→ GOAL OF THE EXERCISE:
The expected answer is a copy of every line in the listing that has the word "methyl".
--------------------------------
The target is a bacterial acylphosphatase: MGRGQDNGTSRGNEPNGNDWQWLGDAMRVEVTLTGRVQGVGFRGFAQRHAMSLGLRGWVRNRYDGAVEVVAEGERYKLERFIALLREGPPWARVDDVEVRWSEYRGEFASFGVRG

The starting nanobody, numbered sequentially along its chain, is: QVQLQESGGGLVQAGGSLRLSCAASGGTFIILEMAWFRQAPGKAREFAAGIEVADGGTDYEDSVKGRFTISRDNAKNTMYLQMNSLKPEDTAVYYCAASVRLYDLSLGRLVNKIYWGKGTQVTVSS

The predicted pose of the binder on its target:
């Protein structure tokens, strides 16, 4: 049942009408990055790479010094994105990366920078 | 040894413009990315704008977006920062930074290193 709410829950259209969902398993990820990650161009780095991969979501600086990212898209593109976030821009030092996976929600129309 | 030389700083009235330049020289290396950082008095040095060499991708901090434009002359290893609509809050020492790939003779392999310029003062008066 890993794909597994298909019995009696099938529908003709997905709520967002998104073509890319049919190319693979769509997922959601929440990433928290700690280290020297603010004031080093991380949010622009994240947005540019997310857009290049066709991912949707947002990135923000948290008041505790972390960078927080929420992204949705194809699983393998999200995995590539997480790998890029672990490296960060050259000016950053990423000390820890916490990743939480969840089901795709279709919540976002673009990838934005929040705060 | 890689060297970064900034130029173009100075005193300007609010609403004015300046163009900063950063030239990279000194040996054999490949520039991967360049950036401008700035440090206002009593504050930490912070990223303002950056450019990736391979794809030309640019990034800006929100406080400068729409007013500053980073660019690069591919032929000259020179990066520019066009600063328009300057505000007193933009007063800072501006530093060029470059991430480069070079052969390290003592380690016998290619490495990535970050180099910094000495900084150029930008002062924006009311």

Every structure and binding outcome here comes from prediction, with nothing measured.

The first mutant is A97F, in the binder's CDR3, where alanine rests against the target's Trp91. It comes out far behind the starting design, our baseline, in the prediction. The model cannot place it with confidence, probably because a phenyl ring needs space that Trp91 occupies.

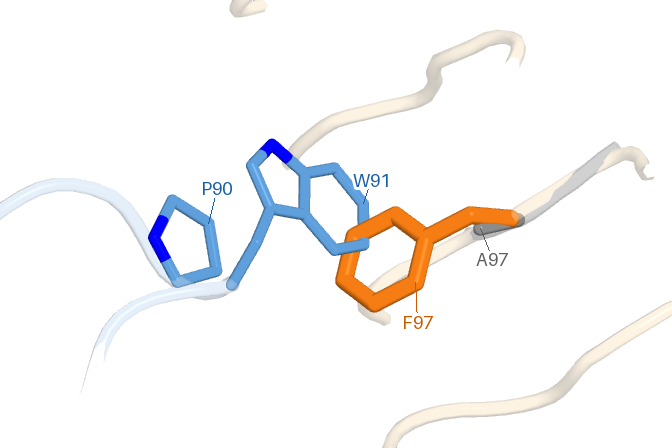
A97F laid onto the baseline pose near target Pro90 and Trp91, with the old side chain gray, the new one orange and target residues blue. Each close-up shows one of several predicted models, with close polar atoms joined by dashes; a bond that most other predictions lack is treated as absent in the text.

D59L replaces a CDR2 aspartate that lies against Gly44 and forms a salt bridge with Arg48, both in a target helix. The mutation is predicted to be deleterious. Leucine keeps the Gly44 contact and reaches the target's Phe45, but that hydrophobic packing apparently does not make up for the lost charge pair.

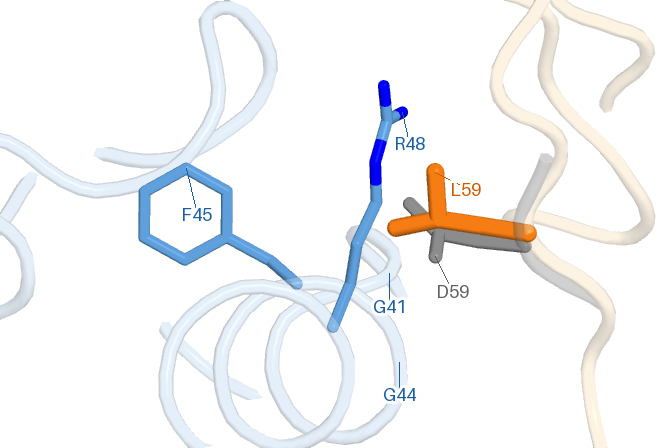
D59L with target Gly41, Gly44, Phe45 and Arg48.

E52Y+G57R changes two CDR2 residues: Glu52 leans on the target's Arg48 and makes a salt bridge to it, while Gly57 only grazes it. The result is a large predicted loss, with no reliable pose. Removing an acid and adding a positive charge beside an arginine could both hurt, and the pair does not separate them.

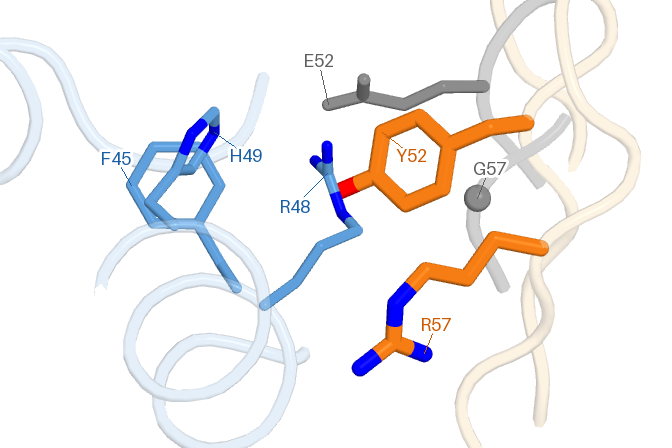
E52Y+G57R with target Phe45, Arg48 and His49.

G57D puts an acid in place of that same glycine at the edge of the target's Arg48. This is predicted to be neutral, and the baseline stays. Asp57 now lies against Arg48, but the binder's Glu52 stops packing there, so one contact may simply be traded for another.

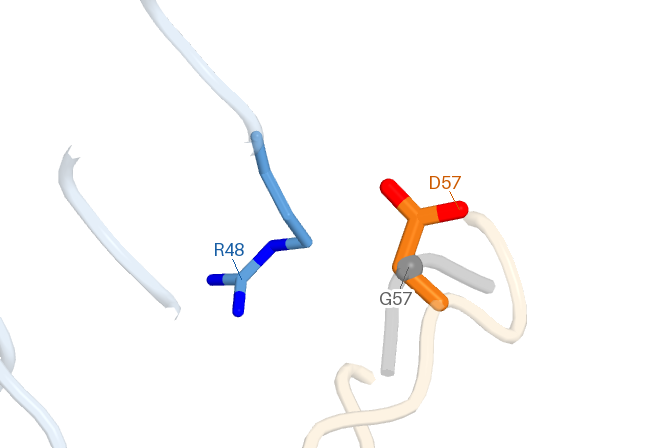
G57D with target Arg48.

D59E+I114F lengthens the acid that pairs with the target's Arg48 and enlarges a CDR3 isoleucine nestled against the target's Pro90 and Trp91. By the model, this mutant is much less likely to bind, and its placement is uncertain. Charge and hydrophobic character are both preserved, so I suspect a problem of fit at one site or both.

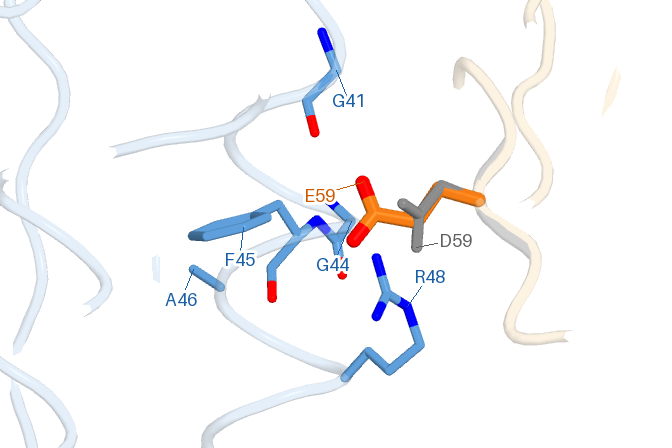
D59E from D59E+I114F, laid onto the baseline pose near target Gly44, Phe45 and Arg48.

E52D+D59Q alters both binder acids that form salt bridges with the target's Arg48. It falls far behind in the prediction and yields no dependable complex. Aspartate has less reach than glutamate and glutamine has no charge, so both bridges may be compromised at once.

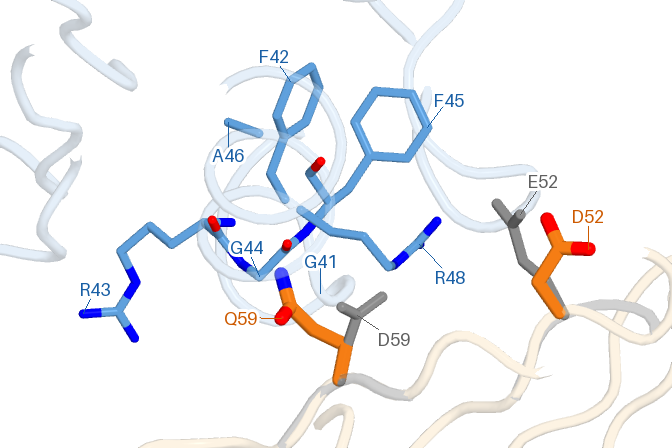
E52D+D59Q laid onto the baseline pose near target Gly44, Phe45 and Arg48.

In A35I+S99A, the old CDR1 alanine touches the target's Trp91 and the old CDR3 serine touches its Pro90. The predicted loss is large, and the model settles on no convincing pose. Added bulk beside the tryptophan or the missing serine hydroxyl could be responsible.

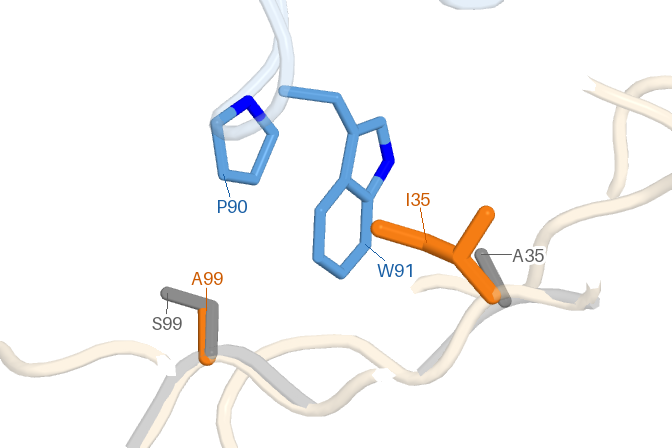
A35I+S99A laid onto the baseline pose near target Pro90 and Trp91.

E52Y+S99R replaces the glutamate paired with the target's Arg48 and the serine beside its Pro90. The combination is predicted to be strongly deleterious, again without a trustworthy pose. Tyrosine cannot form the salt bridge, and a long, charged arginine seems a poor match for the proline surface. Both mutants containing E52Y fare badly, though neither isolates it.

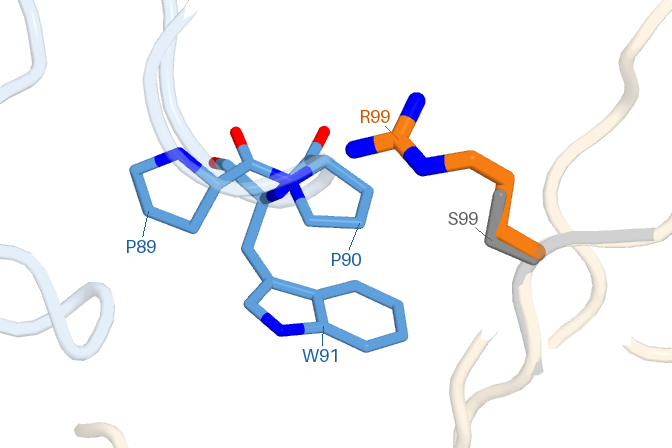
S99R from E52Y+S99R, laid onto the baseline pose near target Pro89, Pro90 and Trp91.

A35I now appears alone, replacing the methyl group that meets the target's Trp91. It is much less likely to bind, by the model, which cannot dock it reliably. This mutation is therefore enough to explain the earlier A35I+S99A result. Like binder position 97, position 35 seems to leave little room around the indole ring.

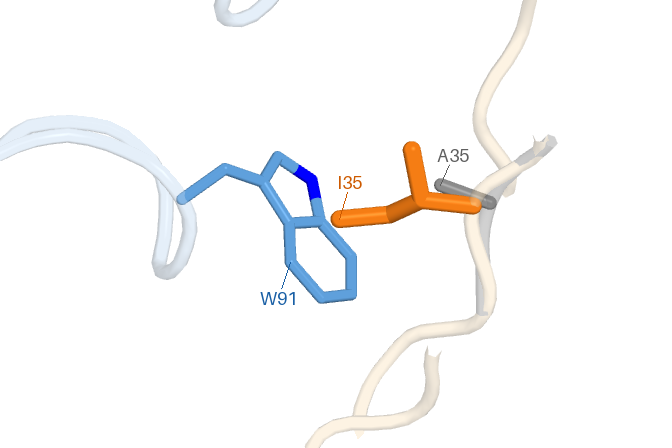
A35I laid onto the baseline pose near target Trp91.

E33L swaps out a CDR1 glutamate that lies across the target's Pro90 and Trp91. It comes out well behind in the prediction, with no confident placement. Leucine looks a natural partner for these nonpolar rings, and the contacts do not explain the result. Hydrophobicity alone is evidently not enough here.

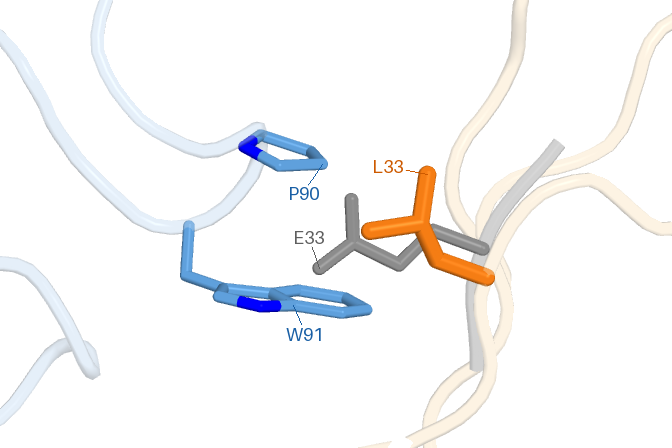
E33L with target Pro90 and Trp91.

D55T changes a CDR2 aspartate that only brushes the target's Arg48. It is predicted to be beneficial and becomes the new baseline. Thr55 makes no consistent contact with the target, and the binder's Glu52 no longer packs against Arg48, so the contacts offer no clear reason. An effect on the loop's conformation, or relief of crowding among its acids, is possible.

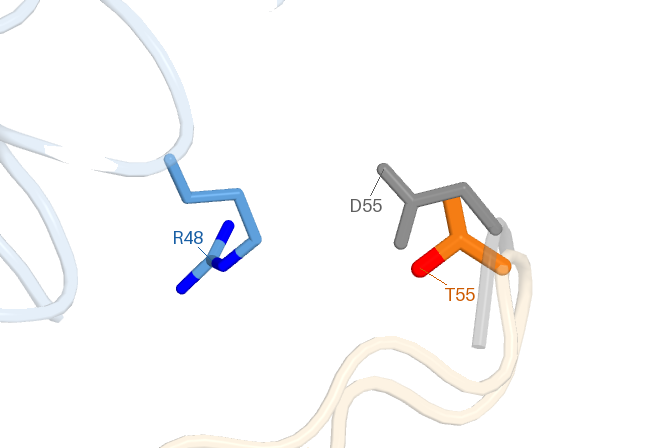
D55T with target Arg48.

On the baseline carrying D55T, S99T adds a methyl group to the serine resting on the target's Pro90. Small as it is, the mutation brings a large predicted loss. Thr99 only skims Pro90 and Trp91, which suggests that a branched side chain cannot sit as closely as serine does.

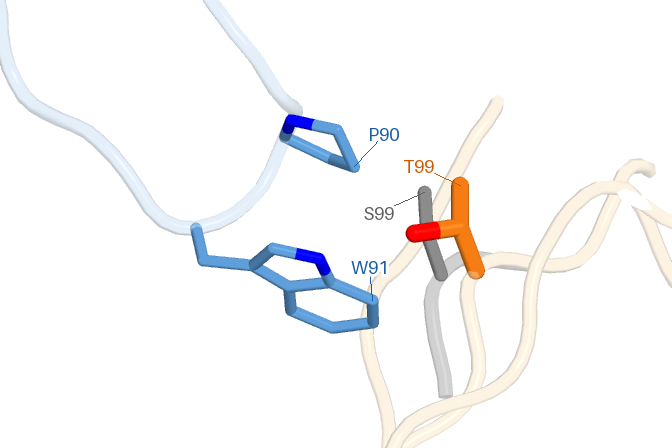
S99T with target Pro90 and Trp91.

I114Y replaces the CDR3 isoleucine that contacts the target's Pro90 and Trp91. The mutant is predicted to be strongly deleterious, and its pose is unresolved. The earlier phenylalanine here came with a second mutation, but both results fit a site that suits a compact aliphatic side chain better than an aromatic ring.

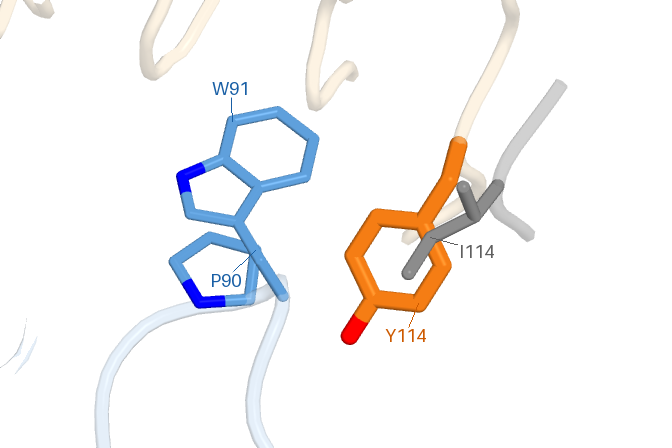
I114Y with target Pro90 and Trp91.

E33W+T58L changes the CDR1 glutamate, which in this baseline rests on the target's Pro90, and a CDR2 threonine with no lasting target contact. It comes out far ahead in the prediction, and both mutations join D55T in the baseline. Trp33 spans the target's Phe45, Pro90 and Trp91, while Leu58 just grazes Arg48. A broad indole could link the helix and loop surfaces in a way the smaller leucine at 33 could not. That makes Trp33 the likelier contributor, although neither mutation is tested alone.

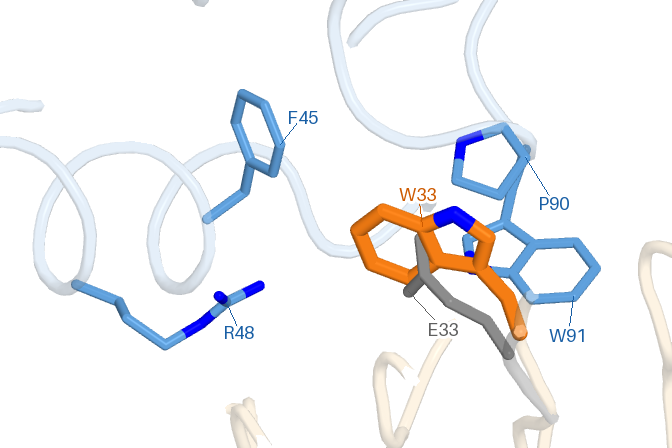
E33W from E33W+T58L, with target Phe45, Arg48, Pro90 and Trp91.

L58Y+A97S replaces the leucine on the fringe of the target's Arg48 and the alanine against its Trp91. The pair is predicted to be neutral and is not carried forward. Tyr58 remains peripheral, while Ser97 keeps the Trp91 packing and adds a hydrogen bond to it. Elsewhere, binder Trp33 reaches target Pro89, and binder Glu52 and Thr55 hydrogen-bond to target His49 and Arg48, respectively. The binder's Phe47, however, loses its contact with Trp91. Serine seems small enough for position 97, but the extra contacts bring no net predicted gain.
--------------------------------
→ FINISHED EXERCISE:
A35I now appears alone, replacing the methyl group that meets the target's Trp91. It is much less likely to bind, by the model, which cannot dock it reliably. This mutation is therefore enough to explain the earlier A35I+S99A result. Like binder position 97, position 35 seems to leave little room around the indole ring.
On the baseline carrying D55T, S99T adds a methyl group to the serine resting on the target's Pro90. Small as it is, the mutation brings a large predicted loss. Thr99 only skims Pro90 and Trp91, which suggests that a branched side chain cannot sit as closely as serine does.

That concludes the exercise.